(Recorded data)
★ ★ ★ ★ ★
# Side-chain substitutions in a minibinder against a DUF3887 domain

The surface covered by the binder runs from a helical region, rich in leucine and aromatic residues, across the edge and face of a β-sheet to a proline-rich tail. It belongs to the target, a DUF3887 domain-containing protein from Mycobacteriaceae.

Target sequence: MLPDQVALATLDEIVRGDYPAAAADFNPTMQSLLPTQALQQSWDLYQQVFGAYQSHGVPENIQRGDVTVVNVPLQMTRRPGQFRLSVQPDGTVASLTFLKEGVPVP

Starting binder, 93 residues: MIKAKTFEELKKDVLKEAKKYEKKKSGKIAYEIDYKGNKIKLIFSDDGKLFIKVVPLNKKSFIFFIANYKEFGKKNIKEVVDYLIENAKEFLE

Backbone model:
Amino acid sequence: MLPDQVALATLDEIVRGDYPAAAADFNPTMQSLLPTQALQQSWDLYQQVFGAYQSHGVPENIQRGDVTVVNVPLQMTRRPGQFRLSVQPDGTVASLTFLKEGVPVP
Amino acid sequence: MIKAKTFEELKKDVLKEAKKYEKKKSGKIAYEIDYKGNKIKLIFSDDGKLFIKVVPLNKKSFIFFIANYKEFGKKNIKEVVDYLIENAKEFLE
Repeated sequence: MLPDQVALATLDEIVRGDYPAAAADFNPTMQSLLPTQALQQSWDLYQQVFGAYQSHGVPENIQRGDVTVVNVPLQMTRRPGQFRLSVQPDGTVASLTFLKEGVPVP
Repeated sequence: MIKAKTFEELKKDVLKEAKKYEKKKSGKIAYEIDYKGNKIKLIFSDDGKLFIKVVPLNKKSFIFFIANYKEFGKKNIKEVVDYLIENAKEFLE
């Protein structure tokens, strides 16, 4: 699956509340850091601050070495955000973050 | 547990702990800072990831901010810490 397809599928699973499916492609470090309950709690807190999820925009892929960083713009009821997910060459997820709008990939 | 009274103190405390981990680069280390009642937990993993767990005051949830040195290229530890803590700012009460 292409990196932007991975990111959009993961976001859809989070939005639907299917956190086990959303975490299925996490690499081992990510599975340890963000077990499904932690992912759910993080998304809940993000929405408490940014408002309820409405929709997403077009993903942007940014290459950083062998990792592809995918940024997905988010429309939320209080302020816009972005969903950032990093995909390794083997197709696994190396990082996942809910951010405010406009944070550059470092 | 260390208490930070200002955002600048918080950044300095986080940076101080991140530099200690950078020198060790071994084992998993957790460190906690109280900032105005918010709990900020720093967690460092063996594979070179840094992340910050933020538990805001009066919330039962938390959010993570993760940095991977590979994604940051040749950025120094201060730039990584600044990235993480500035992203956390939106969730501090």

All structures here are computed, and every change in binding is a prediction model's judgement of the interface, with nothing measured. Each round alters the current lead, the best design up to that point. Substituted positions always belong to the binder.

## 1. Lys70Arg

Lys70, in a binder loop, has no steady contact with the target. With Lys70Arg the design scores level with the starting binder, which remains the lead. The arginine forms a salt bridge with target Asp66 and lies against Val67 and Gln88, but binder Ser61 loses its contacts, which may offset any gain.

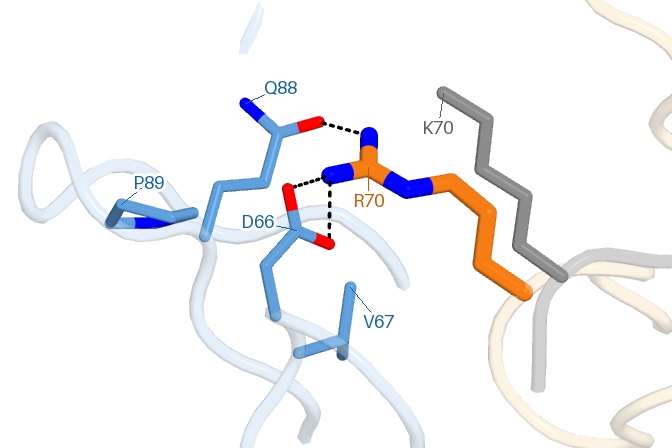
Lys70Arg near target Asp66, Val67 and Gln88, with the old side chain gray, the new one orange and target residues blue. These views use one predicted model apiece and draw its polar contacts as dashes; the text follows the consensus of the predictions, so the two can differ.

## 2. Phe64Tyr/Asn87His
★ ★ ★ ★ ★
> **Task requirements**: The lines in the records above that include the word "model" must be copied out.

> **Output for this task**:
Backbone model:
All structures here are computed, and every change in binding is a prediction model's judgement of the interface, with nothing measured. Each round alters the current lead, the best design up to that point. Substituted positions always belong to the binder.
Lys70Arg near target Asp66, Val67 and Gln88, with the old side chain gray, the new one orange and target residues blue. These views use one predicted model apiece and draw its polar contacts as dashes; the text follows the consensus of the predictions, so the two can differ.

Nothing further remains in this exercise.